Her shoulders dropped.
"I appreciate hearing that, Lyrien," she said softly.
She didn't say anything else, and I let her walk on in silence, knowing that sometimes it was more important to let words settle into place.
She arrived at the Gardens, and I opened the outer doors, letting her into the hatchway I had to create to keep things contained.
Life had a way of spilling out into every open space if there was any way for it to slip through the cracks, and so I made sure those spaces were sustainable.
As she stepped through the inner doors into the warm, humid space, I zoomed in on her face so I could catch her minute reactions.
The stress melted from her face in the form of lines smoothing and rearranging, every part of her lifting upwards as she took in a deep breath and smiled.
She even lifted up off her heels as her hands came up to clasp together in front of her.
The gardens transformed the fury in her body into peace, just as I had hoped.
"You call this a garden?" she asked, her voice breathy with wonder. "This is amazing. Is this around an acre?"
The word translated into forty percent of a hectare.
"This particular garden is around five times that.
I'm a considerable size, and this is one of many," I said, enjoying her pleasure as I watched her walk down the path.
This particular garden, I let grow a little more wild than the others.
I curated it for pleasure more than purpose, letting several of the trees grow so big that I had to adjust the internal lighting around so that they didn't shade out the plants I wanted to thrive down at their roots.
I had to expand the space downwards several times to accommodate the growing depth of the roots, but because I was shelllocked, my own growth rate far outpaced the expansion needs of my garden.
"There are birds!" she cried out, watching as one of my pets flittered overhead. "Why are there birds?"
"I like birds," I said.
There were other factors than my pure enjoyment. Any balanced self-sustaining ecosystem needed small creatures to help propagate and curate the plant matter, but I didn't have to have flying ones.

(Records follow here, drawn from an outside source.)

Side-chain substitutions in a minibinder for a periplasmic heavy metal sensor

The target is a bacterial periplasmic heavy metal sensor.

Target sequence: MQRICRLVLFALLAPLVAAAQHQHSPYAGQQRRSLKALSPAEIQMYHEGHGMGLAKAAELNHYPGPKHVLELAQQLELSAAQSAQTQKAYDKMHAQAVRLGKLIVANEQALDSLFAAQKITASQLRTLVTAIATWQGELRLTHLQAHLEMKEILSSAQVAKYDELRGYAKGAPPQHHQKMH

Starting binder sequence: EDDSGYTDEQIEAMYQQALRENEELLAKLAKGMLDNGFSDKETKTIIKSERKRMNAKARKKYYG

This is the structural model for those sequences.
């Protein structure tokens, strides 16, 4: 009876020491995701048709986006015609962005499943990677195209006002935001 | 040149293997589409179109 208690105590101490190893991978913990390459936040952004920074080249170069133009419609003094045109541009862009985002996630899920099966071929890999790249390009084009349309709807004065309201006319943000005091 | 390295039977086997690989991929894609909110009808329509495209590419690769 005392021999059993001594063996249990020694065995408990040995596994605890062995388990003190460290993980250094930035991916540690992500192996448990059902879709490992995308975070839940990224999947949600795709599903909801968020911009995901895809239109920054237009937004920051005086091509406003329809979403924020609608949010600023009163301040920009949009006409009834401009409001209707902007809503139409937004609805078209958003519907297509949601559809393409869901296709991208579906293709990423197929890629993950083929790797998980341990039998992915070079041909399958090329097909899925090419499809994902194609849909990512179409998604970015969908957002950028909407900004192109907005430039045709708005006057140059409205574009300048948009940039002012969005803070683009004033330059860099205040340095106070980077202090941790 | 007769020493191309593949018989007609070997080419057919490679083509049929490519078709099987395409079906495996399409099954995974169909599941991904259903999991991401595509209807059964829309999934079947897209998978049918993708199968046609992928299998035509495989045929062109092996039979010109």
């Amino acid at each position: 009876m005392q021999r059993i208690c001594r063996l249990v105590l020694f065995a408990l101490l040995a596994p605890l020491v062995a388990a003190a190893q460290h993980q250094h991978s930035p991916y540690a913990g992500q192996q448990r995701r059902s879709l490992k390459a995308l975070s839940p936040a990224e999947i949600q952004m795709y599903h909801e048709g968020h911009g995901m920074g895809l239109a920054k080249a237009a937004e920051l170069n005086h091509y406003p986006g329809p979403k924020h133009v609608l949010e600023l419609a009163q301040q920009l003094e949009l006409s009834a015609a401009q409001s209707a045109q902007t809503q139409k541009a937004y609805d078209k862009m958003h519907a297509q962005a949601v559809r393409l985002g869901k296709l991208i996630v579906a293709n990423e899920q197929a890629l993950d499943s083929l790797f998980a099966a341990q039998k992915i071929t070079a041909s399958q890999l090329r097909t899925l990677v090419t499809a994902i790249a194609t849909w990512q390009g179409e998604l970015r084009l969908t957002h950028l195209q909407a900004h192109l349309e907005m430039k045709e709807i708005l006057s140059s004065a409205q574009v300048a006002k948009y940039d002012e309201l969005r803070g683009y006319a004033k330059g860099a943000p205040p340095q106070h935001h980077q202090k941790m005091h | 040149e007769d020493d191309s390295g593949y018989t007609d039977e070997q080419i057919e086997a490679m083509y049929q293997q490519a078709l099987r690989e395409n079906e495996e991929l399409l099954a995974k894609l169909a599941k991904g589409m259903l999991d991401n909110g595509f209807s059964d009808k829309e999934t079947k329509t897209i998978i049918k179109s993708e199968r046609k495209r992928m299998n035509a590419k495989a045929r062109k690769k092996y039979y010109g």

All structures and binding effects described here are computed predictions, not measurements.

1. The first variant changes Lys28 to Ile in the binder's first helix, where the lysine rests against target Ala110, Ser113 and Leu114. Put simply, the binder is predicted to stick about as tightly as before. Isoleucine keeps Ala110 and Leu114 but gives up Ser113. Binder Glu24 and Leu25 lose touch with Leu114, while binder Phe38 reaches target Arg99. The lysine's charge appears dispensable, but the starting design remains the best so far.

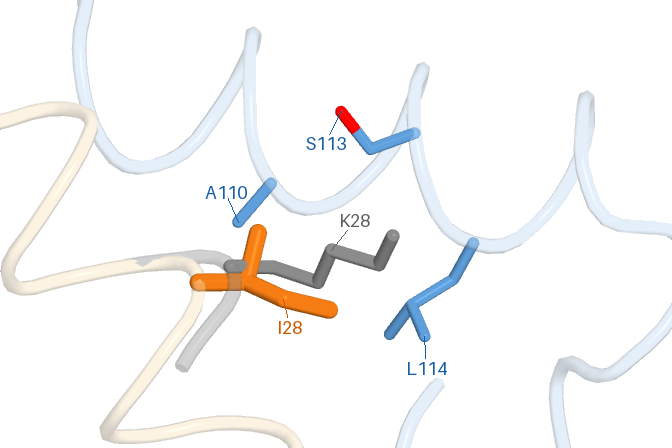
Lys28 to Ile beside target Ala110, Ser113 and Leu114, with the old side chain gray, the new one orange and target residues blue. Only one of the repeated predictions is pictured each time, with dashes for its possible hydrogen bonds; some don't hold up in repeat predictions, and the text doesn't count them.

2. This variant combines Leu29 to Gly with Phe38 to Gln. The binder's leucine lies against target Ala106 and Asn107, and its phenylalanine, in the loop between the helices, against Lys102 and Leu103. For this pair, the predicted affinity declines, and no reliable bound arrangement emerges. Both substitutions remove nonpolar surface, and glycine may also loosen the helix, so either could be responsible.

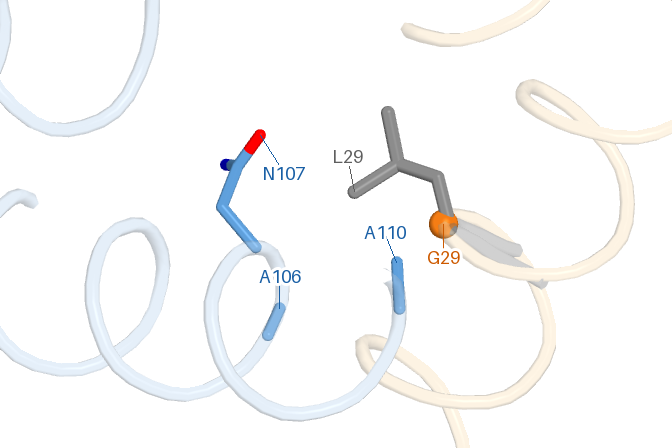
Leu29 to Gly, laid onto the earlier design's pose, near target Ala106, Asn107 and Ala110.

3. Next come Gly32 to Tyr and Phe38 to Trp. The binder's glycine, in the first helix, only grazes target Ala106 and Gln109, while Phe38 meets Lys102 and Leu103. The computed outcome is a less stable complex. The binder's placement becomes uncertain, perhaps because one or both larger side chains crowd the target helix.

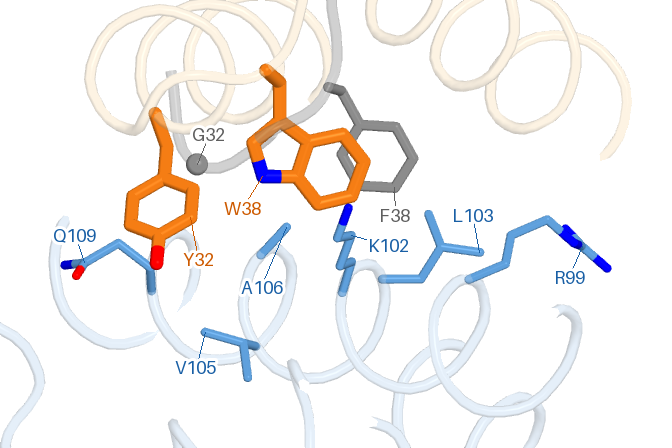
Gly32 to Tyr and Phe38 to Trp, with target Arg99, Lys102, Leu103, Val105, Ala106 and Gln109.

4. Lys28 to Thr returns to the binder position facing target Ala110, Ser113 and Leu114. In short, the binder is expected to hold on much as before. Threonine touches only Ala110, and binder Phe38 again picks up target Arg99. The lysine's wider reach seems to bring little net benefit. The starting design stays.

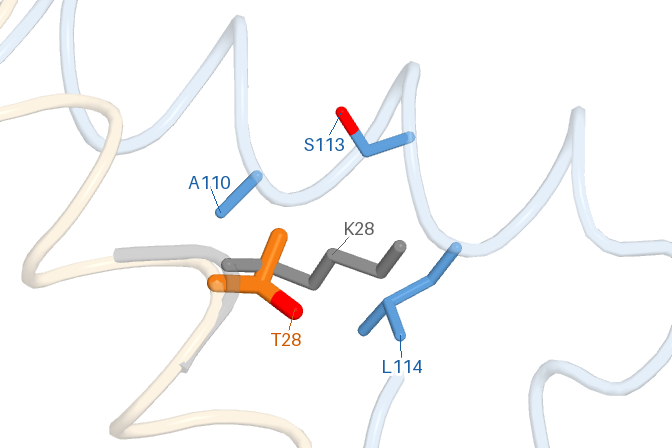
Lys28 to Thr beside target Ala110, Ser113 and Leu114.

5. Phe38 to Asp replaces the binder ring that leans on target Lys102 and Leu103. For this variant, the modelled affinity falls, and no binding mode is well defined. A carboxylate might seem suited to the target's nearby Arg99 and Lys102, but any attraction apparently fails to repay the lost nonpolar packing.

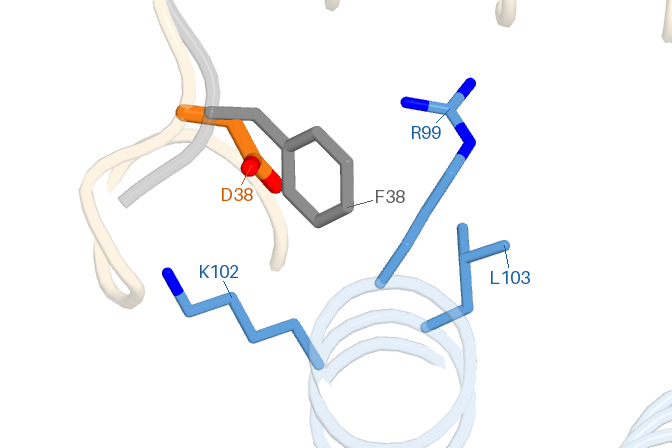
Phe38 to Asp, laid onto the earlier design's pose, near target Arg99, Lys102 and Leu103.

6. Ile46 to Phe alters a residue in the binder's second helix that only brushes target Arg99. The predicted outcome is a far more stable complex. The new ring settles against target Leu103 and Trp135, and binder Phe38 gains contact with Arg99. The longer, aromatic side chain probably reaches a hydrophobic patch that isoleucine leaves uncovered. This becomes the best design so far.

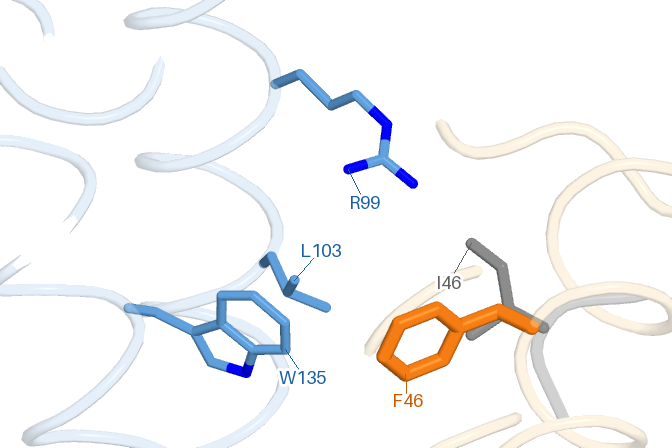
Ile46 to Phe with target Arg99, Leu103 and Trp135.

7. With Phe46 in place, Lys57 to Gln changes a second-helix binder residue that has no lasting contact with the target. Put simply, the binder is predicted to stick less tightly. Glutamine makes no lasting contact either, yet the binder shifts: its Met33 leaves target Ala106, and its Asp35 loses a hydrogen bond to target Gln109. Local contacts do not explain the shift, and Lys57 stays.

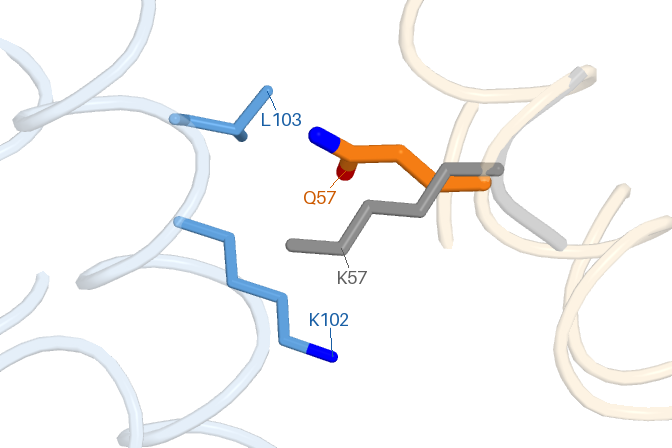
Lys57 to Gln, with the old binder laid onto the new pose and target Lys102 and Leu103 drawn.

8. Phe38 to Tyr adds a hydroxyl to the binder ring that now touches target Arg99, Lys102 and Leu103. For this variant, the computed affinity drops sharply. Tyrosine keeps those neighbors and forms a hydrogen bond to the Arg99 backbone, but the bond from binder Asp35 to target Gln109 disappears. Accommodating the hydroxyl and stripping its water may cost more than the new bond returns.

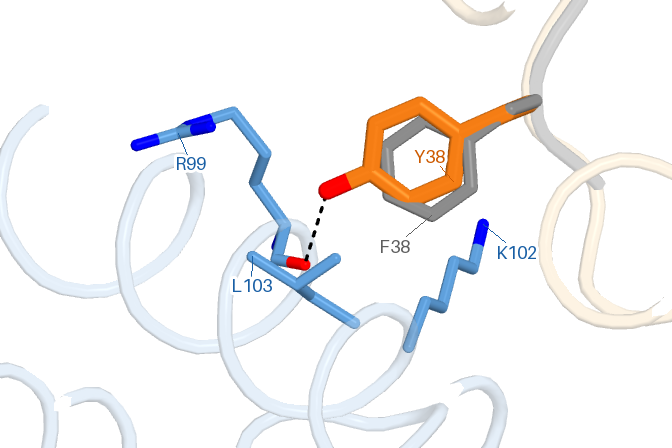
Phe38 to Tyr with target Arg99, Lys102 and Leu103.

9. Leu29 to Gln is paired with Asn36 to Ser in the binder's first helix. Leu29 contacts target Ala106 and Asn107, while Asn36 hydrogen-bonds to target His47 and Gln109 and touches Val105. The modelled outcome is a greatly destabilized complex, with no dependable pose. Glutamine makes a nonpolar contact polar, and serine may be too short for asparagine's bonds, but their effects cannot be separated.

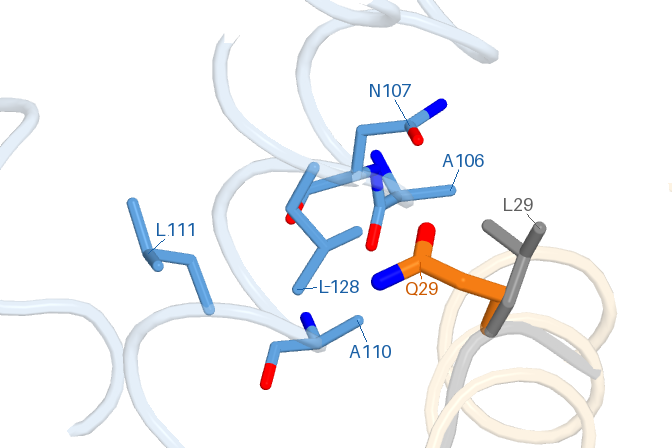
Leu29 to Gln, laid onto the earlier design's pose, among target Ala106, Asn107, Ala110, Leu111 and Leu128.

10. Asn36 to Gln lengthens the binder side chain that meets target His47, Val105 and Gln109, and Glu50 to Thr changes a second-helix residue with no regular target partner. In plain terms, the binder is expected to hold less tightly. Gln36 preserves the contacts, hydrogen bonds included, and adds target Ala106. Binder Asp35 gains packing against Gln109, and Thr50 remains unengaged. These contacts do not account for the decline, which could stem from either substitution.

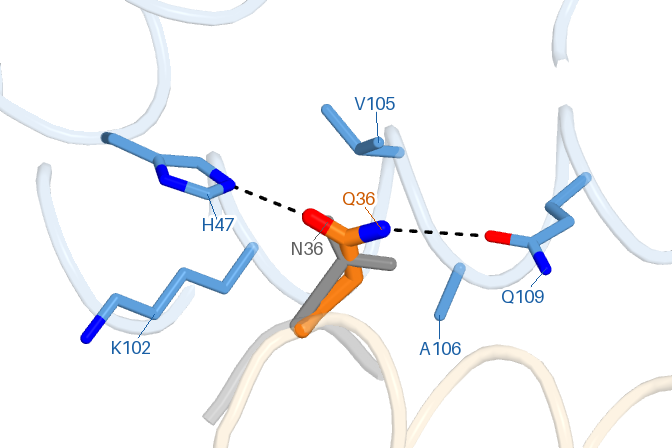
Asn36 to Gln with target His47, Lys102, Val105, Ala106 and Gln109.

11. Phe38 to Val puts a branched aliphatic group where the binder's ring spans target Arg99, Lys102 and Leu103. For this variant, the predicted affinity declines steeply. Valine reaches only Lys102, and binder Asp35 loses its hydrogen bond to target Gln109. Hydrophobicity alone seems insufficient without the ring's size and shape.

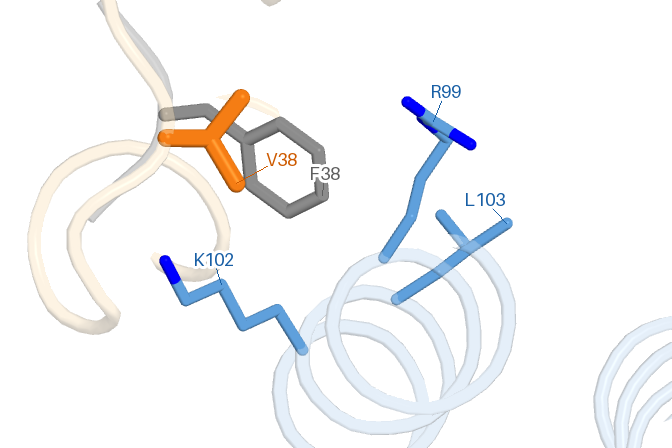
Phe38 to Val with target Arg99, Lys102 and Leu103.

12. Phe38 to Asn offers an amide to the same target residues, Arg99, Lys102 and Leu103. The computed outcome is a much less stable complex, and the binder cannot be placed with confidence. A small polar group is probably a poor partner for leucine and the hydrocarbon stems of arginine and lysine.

I kept birds because I liked looking at them.
"You like birds," she repeated as she stood there, watching them swoop in the large open air of the space.
She looked back for my drone, but I had left it outside in the hallway.
I had specifically made drones for this room, as the roots had made the paths too uneven for the wheels that were the most efficient for long flat hallways, and my pets required care on occasion.
I had gotten the environment balanced to the point where they didn't need as much meddling, but I enjoyed trimming dead branches and hiding treats in different places for them to find.
"Is this where the egg came from?" she asked.
"Yes," I said. "It is from a ground-based species in here that are hiding from you in the bushes right now. Their eggs were compatible with your nutritional needs, and as I don't keep a predator population, I have to harvest their eggs for population control anyway."
The drink I had prepared for her was ready, so I had my garden drone fetch it and bring it over to her.
"Lyrien," she said, taking several steps back after spotting it, her body tensing and then relaxing as she observed my drone. It transferred to a large tree and moved down the trunk. "Why is there a spider carrying a smoothie?"